Fuel supplies were rumbling toward disaster zones and a million customers regained electricity as near-freezing temperatures descended on the U.S. Northeast overnight. But New York Mayor Michael Bloomberg warned the city that it would be days before power was fully restored and fuel shortages ended.
Obama, neck-and-neck in opinion polls with Mitt Romney, ordered emergency response officials to cut through government “red tape” and work without delay to help ravaged areas return to normal as quickly as possible.
The power restorations relit the skyline in Lower Manhattan for the first time in nearly a week and allowed 80 percent of the New York City subway service to resume. But some 2.5 million homes and business still lacked power across the Northeast, down from 3.5 million on Friday.

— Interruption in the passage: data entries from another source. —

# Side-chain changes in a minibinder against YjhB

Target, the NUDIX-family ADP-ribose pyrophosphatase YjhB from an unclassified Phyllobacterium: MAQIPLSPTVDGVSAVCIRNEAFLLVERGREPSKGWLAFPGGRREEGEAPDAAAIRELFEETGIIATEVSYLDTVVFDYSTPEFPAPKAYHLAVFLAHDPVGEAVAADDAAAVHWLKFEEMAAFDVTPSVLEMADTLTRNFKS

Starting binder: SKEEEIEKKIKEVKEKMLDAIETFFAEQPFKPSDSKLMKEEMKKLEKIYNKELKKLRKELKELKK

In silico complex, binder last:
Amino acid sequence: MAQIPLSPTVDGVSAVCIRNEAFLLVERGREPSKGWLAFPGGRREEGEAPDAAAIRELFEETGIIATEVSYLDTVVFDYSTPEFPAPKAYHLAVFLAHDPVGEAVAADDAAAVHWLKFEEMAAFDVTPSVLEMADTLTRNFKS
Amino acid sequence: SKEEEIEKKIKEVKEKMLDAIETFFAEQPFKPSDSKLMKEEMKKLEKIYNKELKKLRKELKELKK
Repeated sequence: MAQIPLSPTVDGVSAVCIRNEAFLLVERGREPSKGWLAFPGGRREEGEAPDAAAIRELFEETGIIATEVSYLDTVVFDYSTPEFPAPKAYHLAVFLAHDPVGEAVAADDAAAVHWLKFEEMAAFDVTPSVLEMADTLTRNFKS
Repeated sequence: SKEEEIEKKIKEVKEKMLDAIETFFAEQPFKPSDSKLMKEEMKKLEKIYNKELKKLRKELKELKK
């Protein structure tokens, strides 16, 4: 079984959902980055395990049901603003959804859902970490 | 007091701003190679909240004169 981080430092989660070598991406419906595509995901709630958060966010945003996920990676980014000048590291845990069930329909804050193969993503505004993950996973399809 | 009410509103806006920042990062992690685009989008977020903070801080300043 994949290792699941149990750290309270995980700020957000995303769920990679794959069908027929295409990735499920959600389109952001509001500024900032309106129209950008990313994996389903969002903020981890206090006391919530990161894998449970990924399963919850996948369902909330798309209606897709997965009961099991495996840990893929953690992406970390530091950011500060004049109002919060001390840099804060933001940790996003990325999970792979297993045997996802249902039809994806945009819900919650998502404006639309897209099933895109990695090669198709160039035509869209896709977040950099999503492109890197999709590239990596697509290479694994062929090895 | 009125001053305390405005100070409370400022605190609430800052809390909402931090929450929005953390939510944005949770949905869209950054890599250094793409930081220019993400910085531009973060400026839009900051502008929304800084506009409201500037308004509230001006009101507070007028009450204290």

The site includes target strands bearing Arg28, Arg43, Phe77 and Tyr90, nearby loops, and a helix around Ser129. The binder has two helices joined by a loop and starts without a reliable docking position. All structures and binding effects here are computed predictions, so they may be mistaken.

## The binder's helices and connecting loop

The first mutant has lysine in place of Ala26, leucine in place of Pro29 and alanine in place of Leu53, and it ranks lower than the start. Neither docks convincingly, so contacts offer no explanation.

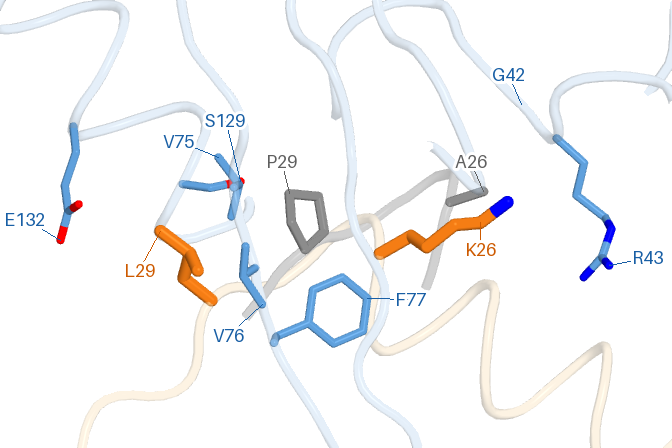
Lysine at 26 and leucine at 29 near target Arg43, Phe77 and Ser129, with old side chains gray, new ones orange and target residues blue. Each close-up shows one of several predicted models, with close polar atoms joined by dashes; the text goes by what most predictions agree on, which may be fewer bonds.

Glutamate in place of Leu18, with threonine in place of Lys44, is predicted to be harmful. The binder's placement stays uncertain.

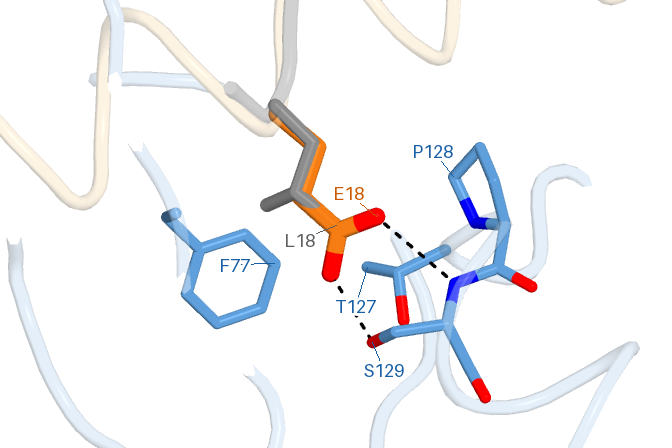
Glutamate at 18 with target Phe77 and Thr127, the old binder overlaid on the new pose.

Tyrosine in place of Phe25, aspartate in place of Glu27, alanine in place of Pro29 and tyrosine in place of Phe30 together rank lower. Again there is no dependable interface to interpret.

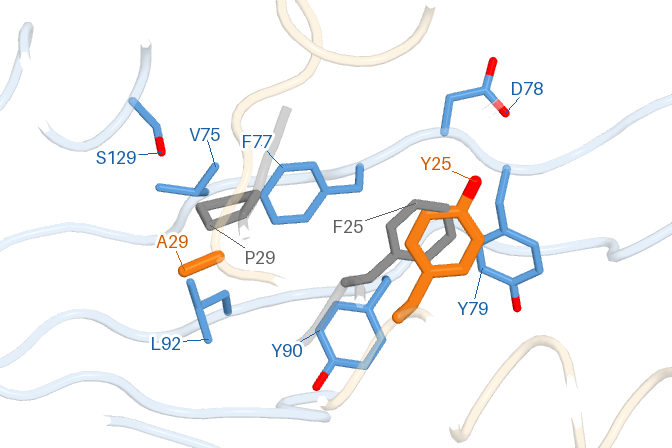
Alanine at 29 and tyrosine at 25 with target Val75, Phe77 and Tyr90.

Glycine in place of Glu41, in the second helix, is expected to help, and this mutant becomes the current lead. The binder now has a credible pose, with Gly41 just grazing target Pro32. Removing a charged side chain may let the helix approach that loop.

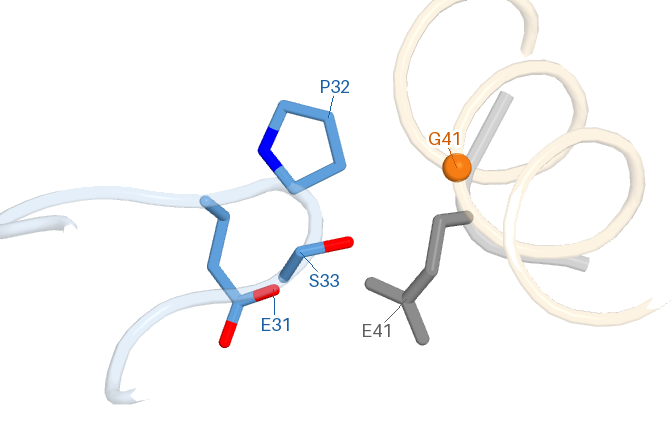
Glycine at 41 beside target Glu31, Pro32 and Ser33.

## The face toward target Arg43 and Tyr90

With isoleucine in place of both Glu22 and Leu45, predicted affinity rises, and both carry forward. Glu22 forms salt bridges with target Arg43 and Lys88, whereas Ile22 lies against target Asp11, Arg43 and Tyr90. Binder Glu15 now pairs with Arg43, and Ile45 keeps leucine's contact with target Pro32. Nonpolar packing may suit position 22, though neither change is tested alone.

The power outages combined with a heating oil shortage meant some homes would be cold as unseasonably frigid weather set in. Forecasters saw temperatures dipping into the upper 30s Fahrenheit (around 3 degrees Celsius) on Saturday night with freezing temperatures expected next week.
Bloomberg urged those without power and heat to head to shelters where they could keep warm and receive food.
“Right now it’s starting to really get cold,” he said.